着物の寿命はたたみ方で変わる!

着物のたたみ方は、着物の種類や一時的にたたんでおく、たたんで保管するなどの場合によって「本だたみ」「袖だたみ」など様々。今回はその中でも、もっとも基本的な「本だたみ」をご紹介します。着物は代々受け継ぎ長く着ることが可能な衣服。たたみ方ひとつでその寿命も変わってくるものです。お気に入りの着物をいつまでも美しく着られるよう、丁寧にたたんで大切に保管しましょう。

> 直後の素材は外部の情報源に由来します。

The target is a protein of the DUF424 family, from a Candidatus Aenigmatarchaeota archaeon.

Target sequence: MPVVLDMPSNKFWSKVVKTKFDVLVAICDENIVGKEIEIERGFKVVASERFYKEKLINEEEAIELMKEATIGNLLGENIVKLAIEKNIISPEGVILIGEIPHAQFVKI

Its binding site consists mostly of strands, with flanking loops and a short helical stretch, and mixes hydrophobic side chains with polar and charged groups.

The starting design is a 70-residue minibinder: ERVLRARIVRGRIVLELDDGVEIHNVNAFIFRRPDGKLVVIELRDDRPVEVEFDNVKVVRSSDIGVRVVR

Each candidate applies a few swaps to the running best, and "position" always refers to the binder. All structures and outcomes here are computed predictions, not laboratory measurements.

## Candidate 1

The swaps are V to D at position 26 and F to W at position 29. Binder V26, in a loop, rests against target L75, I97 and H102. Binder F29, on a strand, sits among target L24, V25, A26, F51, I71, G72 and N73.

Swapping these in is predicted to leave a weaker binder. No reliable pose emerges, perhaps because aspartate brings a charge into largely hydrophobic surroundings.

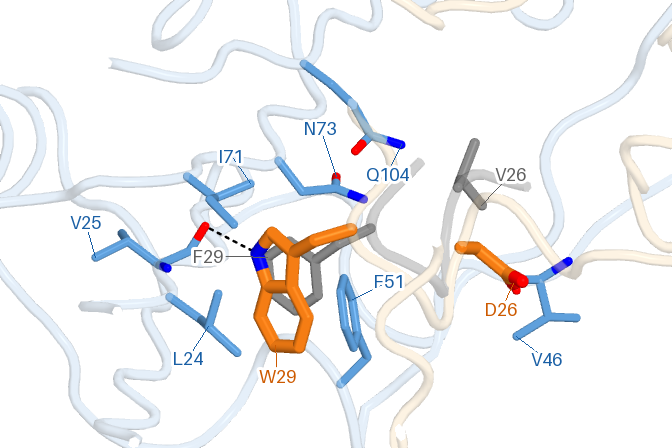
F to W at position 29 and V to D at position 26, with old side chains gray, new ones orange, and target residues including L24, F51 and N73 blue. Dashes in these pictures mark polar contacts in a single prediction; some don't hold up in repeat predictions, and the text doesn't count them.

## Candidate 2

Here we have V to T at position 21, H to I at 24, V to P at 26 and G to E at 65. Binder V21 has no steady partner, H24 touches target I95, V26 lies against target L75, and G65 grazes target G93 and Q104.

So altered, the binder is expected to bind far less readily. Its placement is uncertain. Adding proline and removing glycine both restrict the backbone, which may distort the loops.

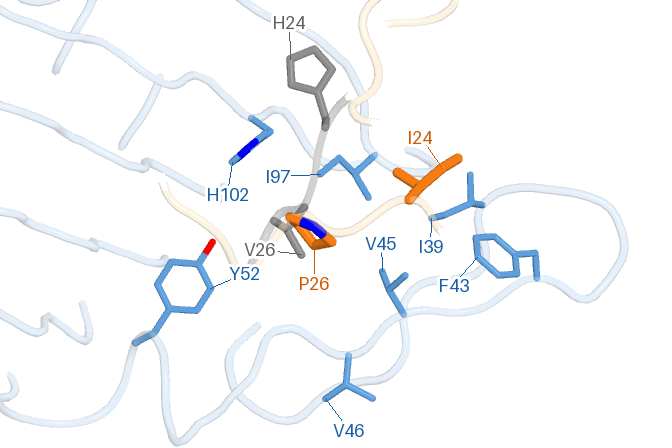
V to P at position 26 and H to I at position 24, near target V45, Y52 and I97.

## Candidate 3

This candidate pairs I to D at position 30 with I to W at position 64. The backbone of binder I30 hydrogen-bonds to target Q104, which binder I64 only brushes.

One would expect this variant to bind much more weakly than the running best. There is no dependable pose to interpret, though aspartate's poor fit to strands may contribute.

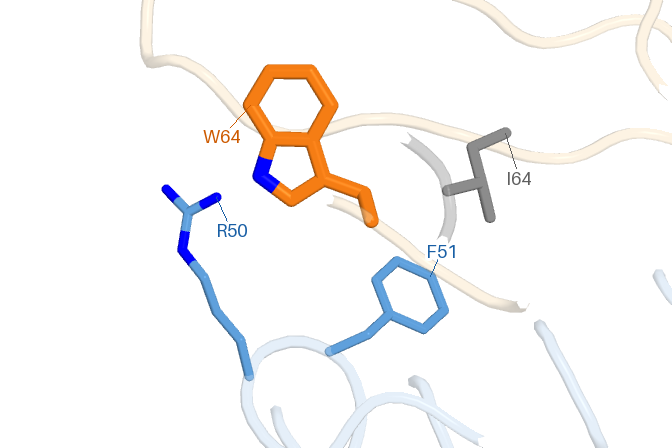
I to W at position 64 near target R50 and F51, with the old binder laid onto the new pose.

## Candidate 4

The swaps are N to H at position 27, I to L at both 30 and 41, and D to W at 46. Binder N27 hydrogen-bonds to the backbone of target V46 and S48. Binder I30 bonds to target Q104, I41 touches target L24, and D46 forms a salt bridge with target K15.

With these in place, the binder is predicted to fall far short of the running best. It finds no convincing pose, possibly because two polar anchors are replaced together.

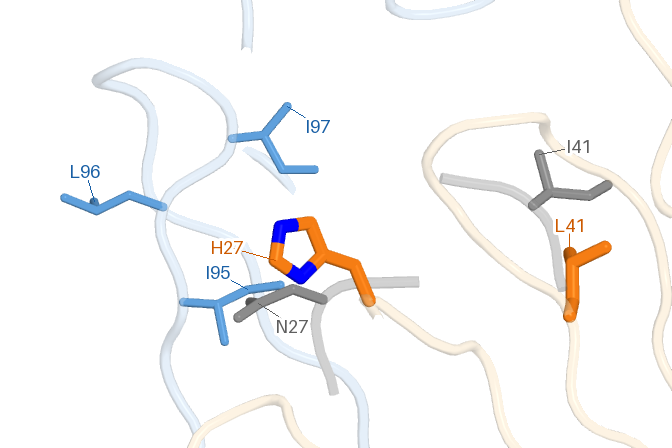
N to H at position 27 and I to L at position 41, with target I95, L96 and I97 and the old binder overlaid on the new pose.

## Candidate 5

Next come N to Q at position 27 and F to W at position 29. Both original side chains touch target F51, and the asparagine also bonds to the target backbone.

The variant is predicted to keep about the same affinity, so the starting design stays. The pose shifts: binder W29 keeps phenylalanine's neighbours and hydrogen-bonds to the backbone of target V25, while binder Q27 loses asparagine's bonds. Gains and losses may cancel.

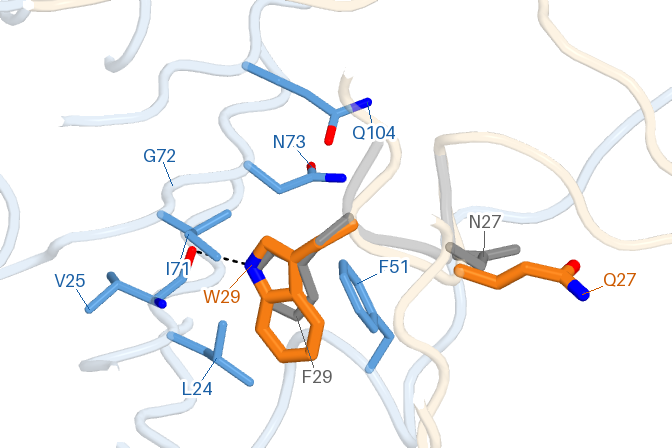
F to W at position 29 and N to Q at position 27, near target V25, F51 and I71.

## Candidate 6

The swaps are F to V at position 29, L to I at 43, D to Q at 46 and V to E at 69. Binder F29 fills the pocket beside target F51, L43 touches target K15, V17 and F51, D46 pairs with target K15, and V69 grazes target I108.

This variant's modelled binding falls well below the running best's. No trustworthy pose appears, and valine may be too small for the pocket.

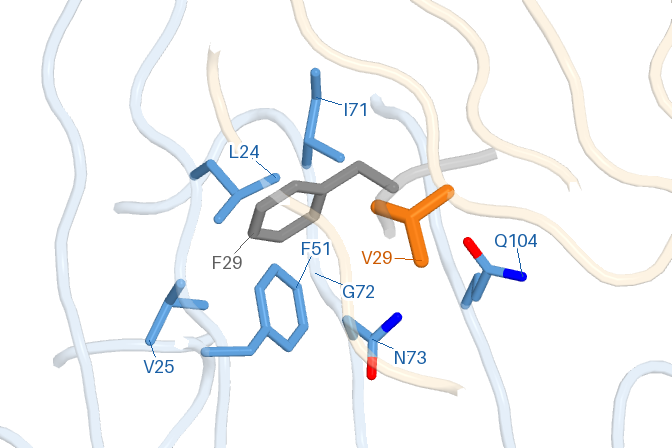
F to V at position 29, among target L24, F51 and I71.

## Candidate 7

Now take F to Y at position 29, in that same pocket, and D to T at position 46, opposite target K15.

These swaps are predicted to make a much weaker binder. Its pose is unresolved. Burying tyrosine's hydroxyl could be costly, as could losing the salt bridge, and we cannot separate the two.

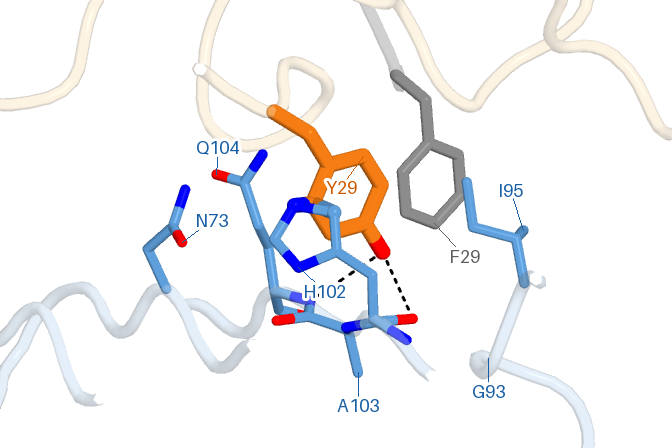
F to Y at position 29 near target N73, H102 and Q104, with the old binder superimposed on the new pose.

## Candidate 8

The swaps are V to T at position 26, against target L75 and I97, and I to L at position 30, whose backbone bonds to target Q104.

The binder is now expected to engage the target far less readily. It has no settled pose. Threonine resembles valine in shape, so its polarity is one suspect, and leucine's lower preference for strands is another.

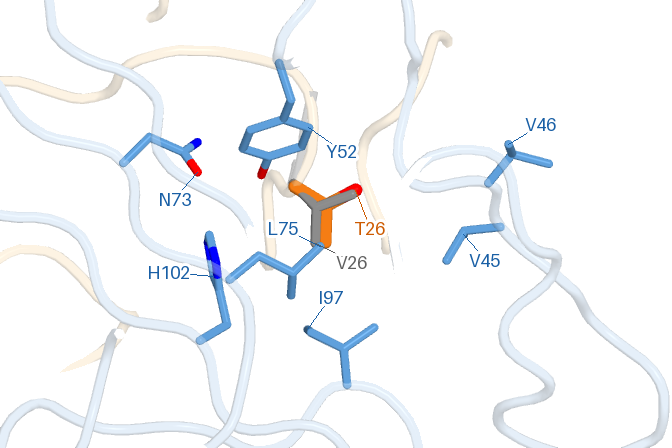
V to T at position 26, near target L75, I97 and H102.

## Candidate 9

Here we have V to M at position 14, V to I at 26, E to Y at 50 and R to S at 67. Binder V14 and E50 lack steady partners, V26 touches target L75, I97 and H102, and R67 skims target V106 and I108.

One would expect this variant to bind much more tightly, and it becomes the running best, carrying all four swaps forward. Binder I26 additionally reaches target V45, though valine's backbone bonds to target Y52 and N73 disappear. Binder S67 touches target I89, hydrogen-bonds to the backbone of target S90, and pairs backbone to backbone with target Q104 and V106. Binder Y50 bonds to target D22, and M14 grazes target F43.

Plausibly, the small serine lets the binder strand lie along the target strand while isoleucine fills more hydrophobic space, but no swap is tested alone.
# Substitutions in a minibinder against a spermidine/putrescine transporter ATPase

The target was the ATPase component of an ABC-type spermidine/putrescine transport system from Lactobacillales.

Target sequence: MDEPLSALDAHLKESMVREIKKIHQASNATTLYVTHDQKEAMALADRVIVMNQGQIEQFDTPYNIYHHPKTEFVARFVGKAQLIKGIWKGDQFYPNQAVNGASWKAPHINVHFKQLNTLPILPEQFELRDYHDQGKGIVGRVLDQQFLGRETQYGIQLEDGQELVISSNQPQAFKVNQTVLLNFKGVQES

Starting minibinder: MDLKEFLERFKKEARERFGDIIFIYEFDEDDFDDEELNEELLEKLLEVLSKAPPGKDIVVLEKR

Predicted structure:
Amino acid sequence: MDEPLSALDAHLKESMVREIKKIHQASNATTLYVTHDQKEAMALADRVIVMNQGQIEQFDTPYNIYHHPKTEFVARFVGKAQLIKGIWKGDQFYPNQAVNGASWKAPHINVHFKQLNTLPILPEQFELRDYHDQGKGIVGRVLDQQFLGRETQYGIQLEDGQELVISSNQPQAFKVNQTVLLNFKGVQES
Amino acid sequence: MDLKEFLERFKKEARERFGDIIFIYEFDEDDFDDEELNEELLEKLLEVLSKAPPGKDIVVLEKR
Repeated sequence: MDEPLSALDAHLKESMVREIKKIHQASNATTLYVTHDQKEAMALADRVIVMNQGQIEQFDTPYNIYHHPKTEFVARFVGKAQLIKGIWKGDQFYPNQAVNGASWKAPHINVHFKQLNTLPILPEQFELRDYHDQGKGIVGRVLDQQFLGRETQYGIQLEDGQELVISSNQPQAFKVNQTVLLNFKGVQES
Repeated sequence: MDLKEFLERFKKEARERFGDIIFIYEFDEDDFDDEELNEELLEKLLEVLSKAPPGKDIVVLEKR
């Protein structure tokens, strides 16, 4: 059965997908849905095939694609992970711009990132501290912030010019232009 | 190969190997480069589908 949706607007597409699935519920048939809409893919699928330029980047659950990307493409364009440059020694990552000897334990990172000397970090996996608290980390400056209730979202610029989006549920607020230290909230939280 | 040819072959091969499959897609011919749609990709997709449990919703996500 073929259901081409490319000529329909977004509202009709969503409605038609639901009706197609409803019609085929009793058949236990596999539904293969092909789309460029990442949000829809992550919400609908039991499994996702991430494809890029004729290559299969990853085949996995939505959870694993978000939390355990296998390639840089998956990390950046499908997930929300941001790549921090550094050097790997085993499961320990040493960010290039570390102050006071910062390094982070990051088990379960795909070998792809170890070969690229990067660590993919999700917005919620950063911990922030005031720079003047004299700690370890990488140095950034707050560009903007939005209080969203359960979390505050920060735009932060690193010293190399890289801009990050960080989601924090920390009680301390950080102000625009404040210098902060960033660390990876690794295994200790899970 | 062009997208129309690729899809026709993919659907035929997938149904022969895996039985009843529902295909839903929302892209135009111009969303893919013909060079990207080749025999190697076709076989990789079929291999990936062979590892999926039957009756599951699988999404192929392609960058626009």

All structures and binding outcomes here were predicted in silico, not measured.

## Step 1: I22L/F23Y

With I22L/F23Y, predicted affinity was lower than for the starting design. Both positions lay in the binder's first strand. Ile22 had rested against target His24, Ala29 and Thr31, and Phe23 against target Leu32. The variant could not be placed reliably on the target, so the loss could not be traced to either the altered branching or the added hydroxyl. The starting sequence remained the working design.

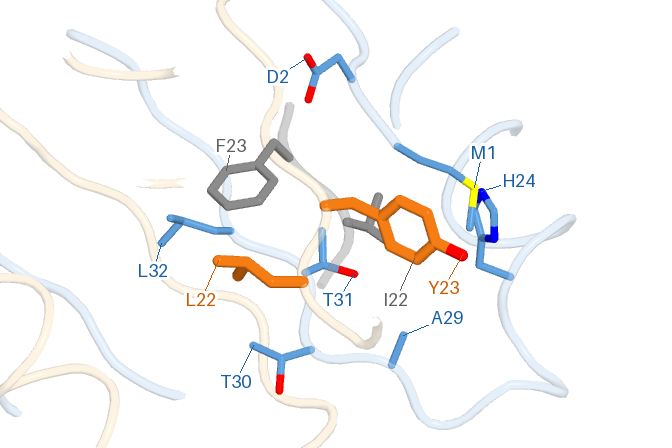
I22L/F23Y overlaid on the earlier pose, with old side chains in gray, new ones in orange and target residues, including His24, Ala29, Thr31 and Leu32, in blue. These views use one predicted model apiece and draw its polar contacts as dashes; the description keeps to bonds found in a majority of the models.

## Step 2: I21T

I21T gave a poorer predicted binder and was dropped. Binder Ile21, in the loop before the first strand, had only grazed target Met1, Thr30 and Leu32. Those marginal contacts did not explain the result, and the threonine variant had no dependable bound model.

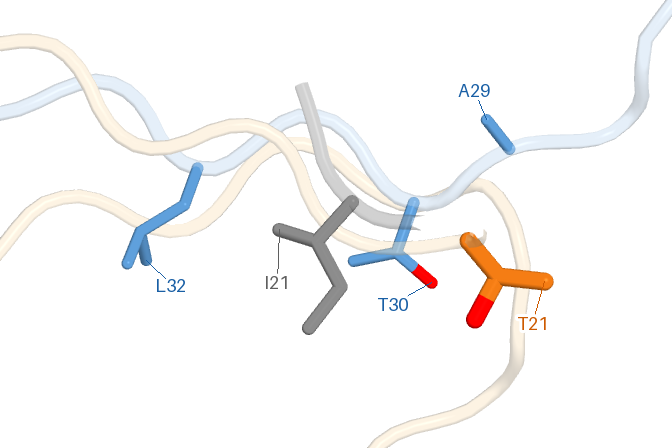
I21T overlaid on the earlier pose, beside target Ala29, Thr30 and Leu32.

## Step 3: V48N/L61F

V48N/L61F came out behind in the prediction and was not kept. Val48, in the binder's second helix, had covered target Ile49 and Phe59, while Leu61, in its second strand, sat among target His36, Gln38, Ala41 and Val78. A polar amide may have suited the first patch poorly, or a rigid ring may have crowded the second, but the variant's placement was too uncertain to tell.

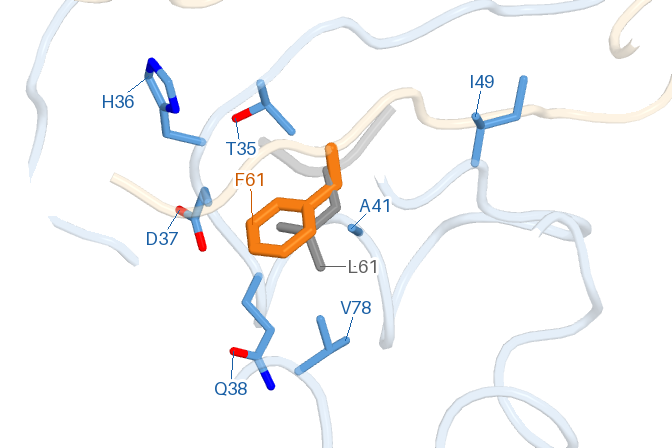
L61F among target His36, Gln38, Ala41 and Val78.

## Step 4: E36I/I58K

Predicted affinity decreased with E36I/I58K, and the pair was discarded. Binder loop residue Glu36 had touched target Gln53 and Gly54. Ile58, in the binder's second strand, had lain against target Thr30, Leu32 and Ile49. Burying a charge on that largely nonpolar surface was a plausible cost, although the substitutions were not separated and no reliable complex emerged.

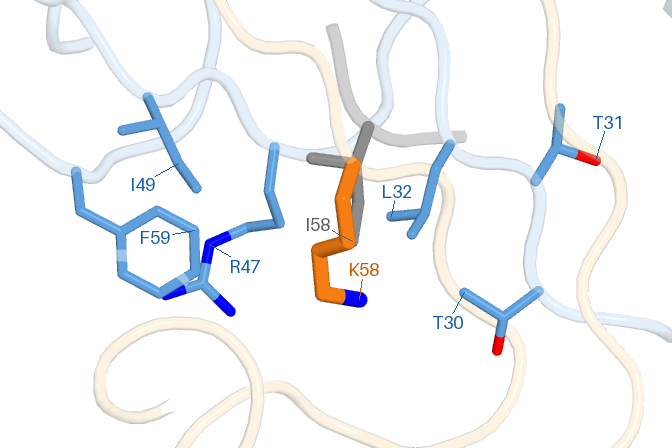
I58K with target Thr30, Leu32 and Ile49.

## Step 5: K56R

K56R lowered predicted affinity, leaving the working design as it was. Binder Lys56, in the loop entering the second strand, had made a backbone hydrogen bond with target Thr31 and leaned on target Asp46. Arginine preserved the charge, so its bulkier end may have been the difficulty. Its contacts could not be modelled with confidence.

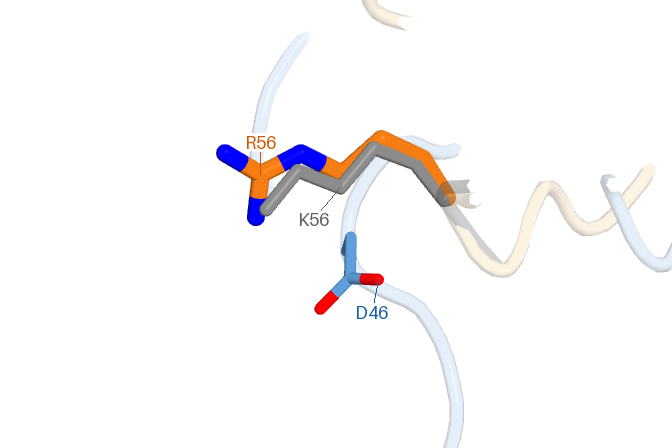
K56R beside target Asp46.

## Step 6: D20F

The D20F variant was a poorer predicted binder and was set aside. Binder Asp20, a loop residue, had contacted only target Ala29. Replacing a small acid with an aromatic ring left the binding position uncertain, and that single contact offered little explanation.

なお、解説の名称が分からない時は、「着物の名称」を参照してください。

 

着物のたたみ方(本だたみ)

まず、着物をたたむ前に脱いだ着物を1~2時間は衣桁(いこう)に掛け、湿気をとっておきましょう。

たたむ時はなるべく広いところで

たたむ時はなるべく広いところで

1:衿(えり)を左にして丈いっぱい広げ、下前を衽線(おくみせん)にそって、手前側に折り返す(衽線の縫い目を3~5mm外すこと)。

 

広衿の場合は必ず広げてから

広衿の場合は必ず広げてから

2:左図のように衿肩まわりを広げて、衿を内側に折り返す。.

 

なるべくきれいにそろえる

なるべくきれいにそろえる

3:折り返した下前の衽(おくみ)の上に上前の衽を重ね(2の写真の□を○を重ねる)、衿元、衿先、褄先(つまさき)をきれいにそろえる。

 

衿先は出ていてもよい

衿先は出ていてもよい

4:背縫いで折り、上前の脇縫いと下前の脇とをそろえて重ねる。

 

三つ折りにする場合は袖を折らないように

三つ折りにする場合は袖を折らないように

5:上側の袖を袖つけから折って、身ごろの上に重ね、次に身ごろを下から2つに折り上げる。この時に衿元を折らないように気をつけること。

 

手前から両端を持つとたたみやすい

手前から両端を持つとたたみやすい

7:そのまま崩さないように、手前から両端を持って上下を裏返す。

 

たとう紙に入れる時は、袖が付いている方を左側にして入れる

たとう紙に入れる時は、袖が付いている方を左側にして入れる

8:もう一方の袖も同じように折り返して出来上がり。

 

着物をたたむ時は折り目正しく

和装類は、直線裁ちなので本来きちっと平面に四角く折りたためるものですが、たとう紙に入れて長期間保管することによって、特に折りたたんだ時に四角から出る衿先や袖の部分に余分な折り目がつきやすく、思わぬところにシワや余分な折り目がついてしまうこともあるので注意が必要です。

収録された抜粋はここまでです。